AUDUSD has been trading within a sideways channel over the last six weeks with upper boundary the 0.7475 resistance level and lower boundary the 18-month low of 0.7310. Moreover, the price holds within the 20- and 40-simple moving averages (SMAs) today and is ready to set a bearish session in the daily timeframe.

Technically, momentum indicators are endorsing the neutral to bearish weakness in the market. The RSI indicator is flattening and stands below the threshold of 50, however, the MACD oscillator is moving higher in the negative territory above its trigger line and is approaching the zero line with weak momentum,

Should prices drop further lower, this could open the way towards the 18-month low (0.7310). Further downside extensions could drive the pair until the 0.7160 hurdle, where it bottomed on December 2016.

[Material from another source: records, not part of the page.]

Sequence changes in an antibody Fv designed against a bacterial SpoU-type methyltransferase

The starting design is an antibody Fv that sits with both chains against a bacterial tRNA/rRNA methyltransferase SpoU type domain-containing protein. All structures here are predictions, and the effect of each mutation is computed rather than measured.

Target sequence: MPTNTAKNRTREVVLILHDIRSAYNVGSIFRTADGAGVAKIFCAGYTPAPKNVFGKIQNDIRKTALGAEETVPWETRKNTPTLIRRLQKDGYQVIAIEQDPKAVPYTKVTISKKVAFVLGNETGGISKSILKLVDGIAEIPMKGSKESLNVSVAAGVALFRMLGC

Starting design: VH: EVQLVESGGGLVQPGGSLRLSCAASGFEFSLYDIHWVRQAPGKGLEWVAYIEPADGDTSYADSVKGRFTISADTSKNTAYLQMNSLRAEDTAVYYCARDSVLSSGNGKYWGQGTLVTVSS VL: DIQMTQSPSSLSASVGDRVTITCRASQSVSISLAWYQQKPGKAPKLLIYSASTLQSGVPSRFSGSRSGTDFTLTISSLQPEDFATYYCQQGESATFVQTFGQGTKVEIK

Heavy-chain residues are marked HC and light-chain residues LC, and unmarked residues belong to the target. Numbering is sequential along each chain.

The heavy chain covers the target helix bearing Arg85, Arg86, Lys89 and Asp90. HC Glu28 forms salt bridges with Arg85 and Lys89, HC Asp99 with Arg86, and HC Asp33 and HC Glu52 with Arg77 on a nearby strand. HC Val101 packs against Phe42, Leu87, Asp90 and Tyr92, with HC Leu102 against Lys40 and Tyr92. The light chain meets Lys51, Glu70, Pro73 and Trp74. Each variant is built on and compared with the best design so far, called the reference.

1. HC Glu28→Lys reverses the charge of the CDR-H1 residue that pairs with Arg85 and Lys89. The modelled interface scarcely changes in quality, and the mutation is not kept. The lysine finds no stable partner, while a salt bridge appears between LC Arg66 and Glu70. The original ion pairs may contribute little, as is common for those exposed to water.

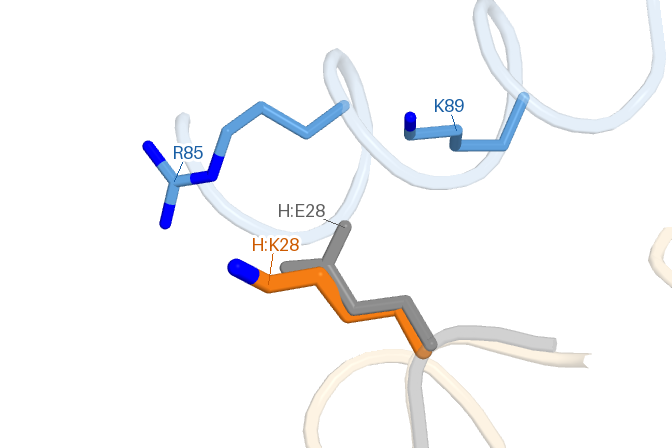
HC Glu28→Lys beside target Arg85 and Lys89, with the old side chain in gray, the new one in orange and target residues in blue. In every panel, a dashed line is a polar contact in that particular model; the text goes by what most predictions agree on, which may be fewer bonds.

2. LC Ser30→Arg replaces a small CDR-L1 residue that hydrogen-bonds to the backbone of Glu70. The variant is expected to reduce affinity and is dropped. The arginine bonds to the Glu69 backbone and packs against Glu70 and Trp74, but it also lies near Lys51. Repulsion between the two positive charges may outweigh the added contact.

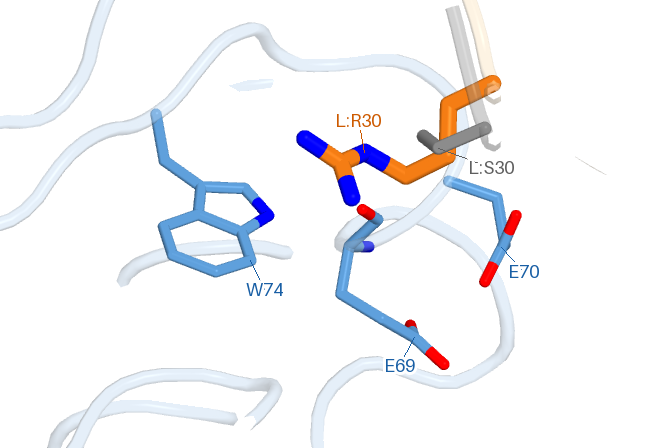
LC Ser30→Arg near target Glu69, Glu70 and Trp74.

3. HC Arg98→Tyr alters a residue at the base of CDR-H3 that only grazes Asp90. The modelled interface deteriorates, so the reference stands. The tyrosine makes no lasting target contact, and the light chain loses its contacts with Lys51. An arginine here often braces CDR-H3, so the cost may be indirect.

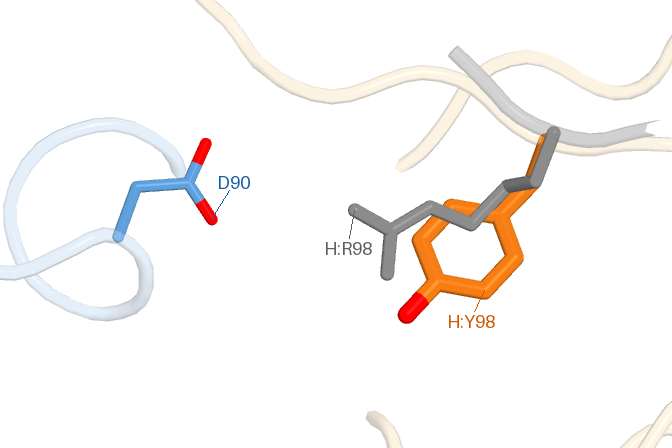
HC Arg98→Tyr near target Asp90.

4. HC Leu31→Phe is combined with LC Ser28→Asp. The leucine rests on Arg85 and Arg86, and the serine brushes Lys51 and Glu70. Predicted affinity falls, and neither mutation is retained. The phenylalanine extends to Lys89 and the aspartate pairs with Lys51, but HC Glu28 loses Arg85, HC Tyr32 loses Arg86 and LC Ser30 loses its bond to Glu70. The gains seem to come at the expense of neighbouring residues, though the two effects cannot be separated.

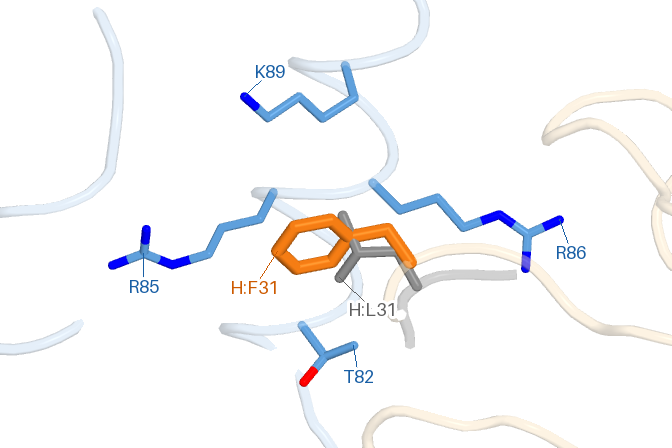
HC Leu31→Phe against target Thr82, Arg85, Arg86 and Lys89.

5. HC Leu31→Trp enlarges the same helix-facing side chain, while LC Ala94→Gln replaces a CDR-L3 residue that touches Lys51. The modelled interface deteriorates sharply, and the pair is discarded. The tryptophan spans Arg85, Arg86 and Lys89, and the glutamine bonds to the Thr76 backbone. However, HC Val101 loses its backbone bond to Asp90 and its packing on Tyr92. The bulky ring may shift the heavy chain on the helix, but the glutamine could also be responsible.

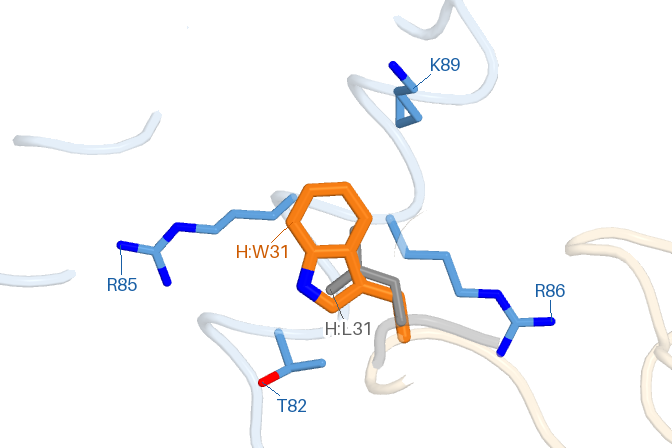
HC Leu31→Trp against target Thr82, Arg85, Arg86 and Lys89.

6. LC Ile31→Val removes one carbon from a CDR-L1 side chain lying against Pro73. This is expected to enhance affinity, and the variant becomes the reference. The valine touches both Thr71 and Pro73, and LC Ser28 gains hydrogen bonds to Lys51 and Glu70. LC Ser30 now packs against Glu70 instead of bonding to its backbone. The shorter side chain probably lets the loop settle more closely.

To the upside, the first resistance for investors to have in mind is the 0.7475 barrier. If there is a jump above this region, the price could challenge the 23.6% Fibonacci retracement level of 0.7505 of the downleg from 0.8135 to 0.7310, increasing the chances for a bullish correction. Above this barrier, if there is an upside penetration of the falling trend line, the focus shifts to the upside until the 38.2% Fibonacci of 0.7625.

Finally, in the longer timeframe, AUDUSD has been trading within a descending move since January 26, however, in the short-term price action endorses the scenario for a sideways move.